Rückkaufprogramm läuft parallel weiter
Während sich die Analysten mit der Bewertung beschäftigen, treibt die Münchener Rück ihr Aktienrückkaufprogramm unbeirrt voran. Die zweite Tranche mit einem Volumen von bis zu 1,449796882 Milliarden Euro läuft seit Ende August und soll bis spätestens Ende Januar 2027 abgeschlossen sein.
Insgesamt ist das Gesamtprogramm auf maximal 2,25 Milliarden Euro angelegt, abgeschlossen werden soll es spätestens zur nächsten ordentlichen Hauptversammlung am 29. April 2027.
In der vergangenen Woche erwarb der Rückversicherer nach eigenen Angaben binnen weniger Handelstage fast 120.000 eigene Aktien über Xetra zu Kursen zwischen rund 511 und 518 Euro. Solche Rückkäufe stützen erfahrungsgemäß den Kurs, indem sie das Angebot am Markt verknappen – ein Effekt, der sich in der moderaten, aber stetigen Kursentwicklung der vergangenen Wochen widerspiegeln könnte.
Was die Kursziel-Anhebung für Anleger bedeutet
Der Titel notiert derzeit rund 8,6 Prozent unter seinem 52-Wochen-Hoch von 575,40 Euro, das im Oktober vergangenen Jahres markiert wurde. Gleichzeitig liegt der Kurs gut 20 Prozent über dem 52-Wochen-Tief.
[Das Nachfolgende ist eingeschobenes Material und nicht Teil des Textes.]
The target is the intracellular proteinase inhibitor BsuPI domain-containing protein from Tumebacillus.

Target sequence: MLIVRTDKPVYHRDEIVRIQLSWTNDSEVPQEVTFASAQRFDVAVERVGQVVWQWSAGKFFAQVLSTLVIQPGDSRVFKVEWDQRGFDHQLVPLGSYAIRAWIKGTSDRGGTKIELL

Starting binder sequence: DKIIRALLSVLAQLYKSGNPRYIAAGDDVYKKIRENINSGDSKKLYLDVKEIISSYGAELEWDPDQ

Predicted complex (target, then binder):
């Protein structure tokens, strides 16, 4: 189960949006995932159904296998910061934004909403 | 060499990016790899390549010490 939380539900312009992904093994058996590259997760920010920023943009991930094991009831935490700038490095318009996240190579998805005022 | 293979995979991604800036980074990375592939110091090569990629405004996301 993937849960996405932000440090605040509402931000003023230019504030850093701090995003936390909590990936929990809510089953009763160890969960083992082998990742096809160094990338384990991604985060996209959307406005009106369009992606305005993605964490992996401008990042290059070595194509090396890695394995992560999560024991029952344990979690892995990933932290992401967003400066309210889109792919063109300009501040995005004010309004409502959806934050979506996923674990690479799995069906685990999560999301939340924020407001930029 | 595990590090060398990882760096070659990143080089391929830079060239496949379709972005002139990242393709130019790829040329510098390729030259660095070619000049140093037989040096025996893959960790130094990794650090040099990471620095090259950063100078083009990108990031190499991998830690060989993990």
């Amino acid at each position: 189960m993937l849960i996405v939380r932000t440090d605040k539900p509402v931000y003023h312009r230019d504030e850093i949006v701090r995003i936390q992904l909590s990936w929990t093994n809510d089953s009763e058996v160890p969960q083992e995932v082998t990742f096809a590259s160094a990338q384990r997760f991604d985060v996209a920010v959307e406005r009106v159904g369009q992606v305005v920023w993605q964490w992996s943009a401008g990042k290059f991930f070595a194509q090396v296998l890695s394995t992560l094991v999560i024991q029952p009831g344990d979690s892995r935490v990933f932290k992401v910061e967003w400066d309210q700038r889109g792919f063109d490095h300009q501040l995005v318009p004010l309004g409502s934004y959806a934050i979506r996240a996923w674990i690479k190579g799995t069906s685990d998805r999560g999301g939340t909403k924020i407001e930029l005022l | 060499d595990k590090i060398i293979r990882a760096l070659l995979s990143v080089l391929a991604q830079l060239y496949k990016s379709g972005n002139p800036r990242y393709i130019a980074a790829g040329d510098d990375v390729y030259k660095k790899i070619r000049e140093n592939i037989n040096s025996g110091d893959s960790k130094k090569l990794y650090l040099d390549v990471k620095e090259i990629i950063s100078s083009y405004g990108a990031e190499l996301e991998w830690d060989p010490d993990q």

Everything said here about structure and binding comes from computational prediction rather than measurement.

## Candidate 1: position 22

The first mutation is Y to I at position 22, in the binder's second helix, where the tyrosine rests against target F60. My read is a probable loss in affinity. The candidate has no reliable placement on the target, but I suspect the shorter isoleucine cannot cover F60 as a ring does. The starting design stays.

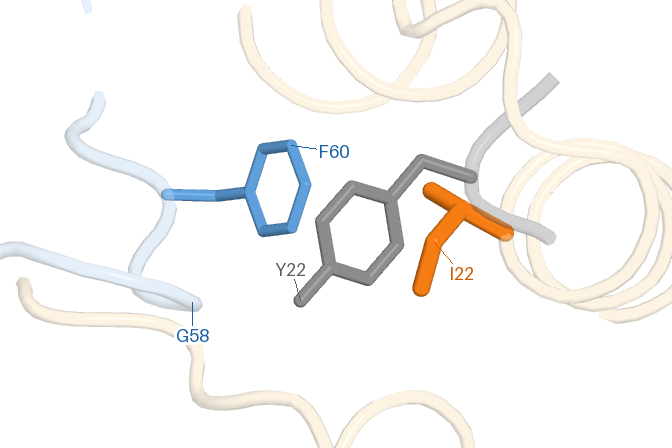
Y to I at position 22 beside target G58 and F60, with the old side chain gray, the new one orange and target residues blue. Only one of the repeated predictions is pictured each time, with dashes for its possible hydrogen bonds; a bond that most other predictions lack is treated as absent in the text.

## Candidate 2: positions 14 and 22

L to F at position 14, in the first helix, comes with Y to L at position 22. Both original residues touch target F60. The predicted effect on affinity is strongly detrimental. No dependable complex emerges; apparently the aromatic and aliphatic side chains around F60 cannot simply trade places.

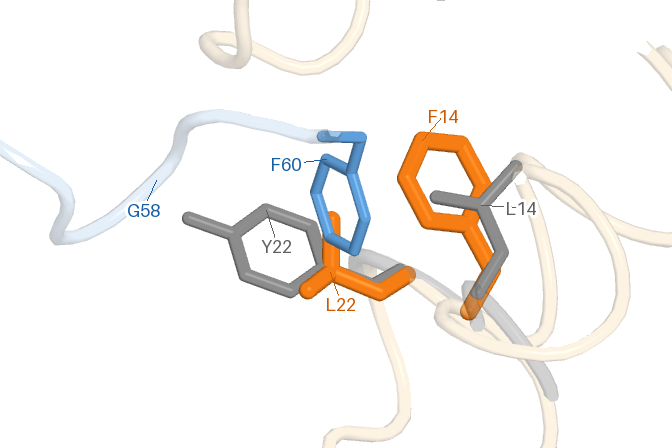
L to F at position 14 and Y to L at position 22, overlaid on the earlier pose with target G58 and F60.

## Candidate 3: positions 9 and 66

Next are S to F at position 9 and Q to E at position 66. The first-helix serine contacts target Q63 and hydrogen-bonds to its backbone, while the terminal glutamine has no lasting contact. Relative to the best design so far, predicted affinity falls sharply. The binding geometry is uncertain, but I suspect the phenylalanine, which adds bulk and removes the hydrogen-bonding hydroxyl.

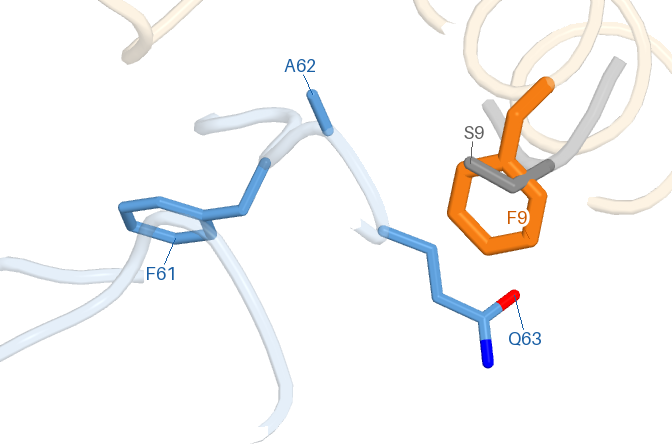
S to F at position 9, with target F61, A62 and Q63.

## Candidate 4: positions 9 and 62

Mit einem Abstand von 2,6 Prozent zum 50-Tage-Durchschnitt bewegt sich die Aktie in einem moderat positiven Trend, den auch das neue Barclays-Kursziel unterstreicht.
Für Anleger ergibt sich damit ein zweigeteiltes Bild: Auf der einen Seite ein optimistisches Kursziel von einem der aktivsten Beobachter des Titels, auf der anderen Seite eine zurückhaltendere Einschätzung von RBC. Die laufenden Aktienrückkäufe und die solide Ergebnisentwicklung im zweiten Quartal liefern der optimistischeren Sichtweise zusätzliches Gewicht.